Journal Paper

Biometric authentication and identification based on gait offer a non-intrusive and effective solution for security and monitoring, as it can be performed remotely without physical contact or active user cooperation. Conventionalmethods such as fingerprint or facial recognition are more vulnerable to spoofing, while alternative user-intrinsic methods, such as electrocardio-gram (ECG), present disadvantages, since they require continuous physical contact with the user. In this context, frequency-modulated continuous-wave (FMCW) radars for gait analysis emerges as a promising alternative, enabling remote identification even under adverse visual conditions without compromising privacy. In this article, a one-dimensional (1D) FMCW radar system was developed to acquire a dataset comprising 98 participants across three days and three walking postures, in order to investigate the effects of intra and inter-subject variability. A signal-processing pipeline was implemented to extract and select gait-relevant features, revealing that only a subset remains stable across days. Two main scenarios were evaluated: authentication and identification.
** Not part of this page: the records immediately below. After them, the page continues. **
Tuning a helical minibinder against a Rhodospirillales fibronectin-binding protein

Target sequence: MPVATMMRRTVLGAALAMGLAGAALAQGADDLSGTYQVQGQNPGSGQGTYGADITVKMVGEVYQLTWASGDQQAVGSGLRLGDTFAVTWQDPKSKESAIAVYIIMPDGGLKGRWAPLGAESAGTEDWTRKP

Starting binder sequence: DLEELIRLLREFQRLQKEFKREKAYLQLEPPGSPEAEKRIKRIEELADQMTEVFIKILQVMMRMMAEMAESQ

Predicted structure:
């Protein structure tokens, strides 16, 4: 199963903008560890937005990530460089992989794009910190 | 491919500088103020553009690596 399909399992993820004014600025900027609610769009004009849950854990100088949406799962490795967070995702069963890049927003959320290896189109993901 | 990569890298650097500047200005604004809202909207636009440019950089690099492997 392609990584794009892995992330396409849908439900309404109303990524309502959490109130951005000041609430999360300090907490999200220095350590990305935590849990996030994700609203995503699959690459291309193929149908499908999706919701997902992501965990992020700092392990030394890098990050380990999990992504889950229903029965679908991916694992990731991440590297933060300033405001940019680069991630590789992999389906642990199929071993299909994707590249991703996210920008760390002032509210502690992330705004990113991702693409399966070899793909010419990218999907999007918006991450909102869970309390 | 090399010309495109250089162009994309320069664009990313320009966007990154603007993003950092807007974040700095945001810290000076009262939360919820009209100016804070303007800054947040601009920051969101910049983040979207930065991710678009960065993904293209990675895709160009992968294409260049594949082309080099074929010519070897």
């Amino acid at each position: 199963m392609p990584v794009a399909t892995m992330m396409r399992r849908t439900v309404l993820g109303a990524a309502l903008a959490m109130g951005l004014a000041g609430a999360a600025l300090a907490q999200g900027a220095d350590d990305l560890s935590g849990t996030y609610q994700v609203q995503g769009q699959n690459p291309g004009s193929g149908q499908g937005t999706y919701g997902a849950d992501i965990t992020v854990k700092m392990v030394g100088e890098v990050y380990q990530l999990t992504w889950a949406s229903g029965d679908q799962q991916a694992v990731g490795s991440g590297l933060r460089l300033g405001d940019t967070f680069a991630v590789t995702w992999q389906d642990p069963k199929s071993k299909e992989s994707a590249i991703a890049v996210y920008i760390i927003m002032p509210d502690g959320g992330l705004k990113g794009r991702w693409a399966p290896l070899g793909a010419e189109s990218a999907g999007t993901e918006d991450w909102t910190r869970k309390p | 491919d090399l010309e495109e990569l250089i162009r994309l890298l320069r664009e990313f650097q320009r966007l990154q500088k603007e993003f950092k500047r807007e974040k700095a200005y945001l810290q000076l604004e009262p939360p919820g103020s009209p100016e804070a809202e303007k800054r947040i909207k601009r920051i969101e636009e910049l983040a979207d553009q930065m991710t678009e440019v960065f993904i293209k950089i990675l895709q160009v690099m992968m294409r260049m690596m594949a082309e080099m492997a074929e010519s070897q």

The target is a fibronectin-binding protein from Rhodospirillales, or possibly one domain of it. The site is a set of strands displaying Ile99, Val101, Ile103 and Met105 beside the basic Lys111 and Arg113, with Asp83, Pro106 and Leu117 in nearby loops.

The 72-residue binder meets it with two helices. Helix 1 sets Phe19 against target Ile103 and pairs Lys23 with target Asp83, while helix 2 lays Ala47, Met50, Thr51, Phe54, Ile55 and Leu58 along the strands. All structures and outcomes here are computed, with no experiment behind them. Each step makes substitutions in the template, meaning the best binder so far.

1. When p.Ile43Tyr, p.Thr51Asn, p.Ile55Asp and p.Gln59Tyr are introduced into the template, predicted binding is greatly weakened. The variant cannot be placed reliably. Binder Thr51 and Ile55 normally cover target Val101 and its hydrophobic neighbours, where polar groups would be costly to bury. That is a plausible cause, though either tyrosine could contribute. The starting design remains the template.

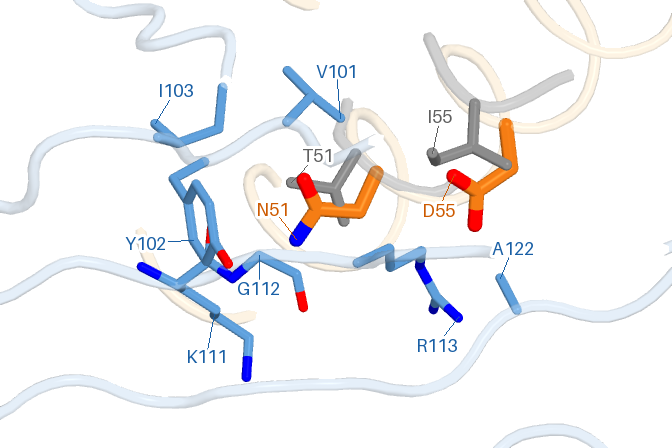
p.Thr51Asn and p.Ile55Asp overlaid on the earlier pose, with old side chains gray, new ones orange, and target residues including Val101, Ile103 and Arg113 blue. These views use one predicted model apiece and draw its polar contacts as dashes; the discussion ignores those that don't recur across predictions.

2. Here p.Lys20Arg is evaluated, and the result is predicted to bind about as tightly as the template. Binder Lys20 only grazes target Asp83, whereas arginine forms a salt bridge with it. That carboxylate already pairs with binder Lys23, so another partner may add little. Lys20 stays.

Authentication achieved 79.6% accuracy under cross-validation (CV), while identification reached 40%. Additional analysis, including conditiondependent evaluation and varying the number of users, demonstrated that performance is influenced by temporal variability and dataset size. In the Leave-One-Day-Out (LODO) scenario, authentication and identification achieved 70% and 13% accuracy, respectively, for the 98 subjects. When one walking posture was excluded, performance reached 76% for authentication and 26% for identification. Finally, the impact of the number of users on identification performance was evaluated, revealing a maximum accuracy of 98.9% for 2 participants, which decreased to 40% when all 98 were considered. These results highlight inter-day gait variability as the main limitation, with small changes, such as fatigue or footwear, significantly affecting micro-Doppler signatures and the resulting features.